### Work to complete
Copy out each line below in which the string "does" appears.

Stored entries:
* * *
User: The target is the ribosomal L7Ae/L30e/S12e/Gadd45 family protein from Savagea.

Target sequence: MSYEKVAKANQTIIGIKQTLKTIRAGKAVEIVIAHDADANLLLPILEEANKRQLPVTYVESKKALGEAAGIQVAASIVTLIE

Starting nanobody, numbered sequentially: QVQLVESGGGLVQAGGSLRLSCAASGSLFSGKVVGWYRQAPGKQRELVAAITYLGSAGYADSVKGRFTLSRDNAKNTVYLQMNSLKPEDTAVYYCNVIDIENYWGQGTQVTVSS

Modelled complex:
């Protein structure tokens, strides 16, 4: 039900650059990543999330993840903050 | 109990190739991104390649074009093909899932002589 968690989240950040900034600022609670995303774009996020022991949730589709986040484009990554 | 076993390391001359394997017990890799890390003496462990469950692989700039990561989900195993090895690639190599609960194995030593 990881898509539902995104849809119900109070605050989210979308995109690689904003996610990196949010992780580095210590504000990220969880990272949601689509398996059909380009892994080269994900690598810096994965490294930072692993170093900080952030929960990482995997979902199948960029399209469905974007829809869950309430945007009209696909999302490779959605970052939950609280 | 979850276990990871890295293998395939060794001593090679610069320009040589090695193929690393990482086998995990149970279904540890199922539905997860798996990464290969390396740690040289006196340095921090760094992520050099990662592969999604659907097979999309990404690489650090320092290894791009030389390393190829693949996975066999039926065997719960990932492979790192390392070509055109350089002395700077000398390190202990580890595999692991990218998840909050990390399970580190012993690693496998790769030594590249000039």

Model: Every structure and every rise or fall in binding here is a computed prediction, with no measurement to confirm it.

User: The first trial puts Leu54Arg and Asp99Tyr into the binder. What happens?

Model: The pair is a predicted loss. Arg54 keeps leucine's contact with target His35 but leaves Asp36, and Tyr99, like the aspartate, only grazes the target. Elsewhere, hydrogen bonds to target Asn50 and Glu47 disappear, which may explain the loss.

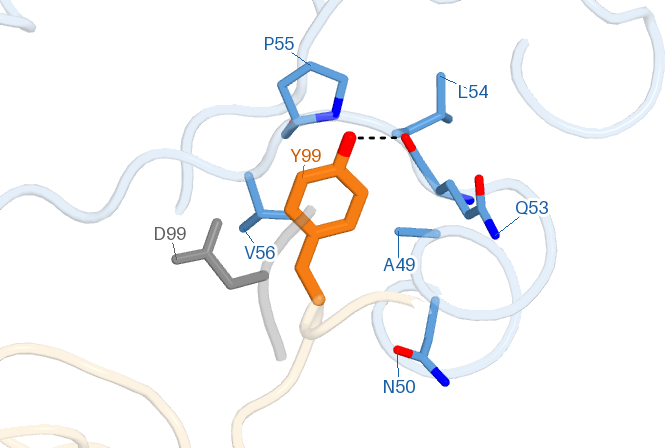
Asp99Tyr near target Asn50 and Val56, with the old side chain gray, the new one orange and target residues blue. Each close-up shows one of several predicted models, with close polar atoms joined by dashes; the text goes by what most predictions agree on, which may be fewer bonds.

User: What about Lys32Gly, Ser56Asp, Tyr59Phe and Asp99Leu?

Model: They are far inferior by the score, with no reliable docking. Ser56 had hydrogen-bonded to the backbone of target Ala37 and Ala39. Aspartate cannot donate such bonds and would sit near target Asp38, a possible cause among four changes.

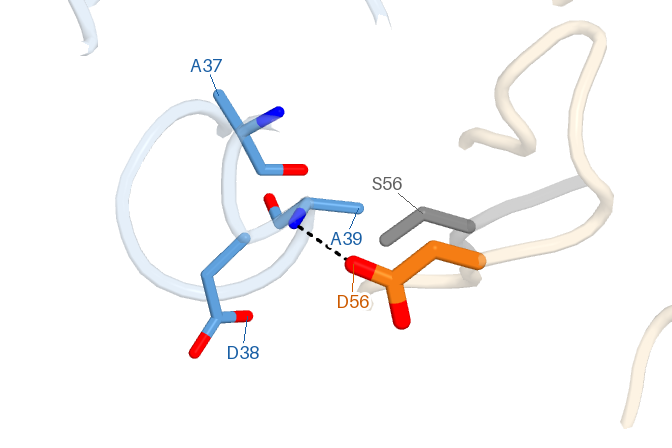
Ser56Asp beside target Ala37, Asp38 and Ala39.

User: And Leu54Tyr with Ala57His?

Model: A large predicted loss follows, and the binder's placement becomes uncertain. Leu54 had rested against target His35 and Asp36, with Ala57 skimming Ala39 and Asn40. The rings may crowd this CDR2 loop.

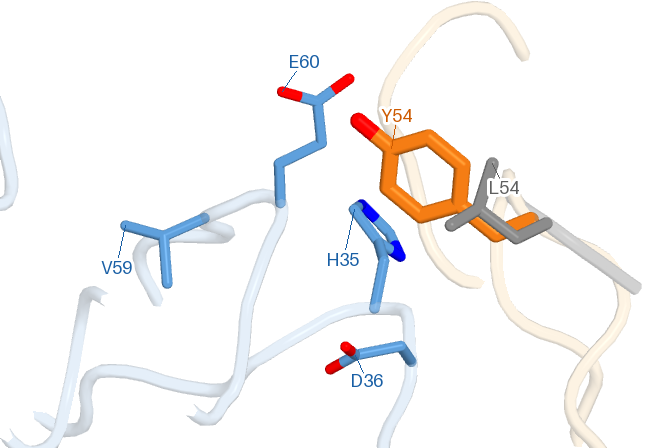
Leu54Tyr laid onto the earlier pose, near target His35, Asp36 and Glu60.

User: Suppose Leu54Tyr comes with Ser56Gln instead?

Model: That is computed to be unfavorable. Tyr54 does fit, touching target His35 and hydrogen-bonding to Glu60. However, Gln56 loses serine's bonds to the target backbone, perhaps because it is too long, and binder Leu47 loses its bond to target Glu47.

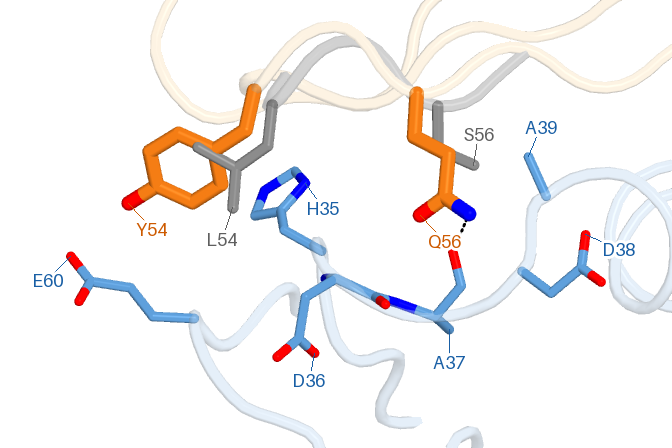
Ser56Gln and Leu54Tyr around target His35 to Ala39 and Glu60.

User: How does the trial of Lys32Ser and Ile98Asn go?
* * *
### Exercise answer
Model: That is computed to be unfavorable. Tyr54 does fit, touching target His35 and hydrogen-bonding to Glu60. However, Gln56 loses serine's bonds to the target backbone, perhaps because it is too long, and binder Leu47 loses its bond to target Glu47.
User: How does the trial of Lys32Ser and Ile98Asn go?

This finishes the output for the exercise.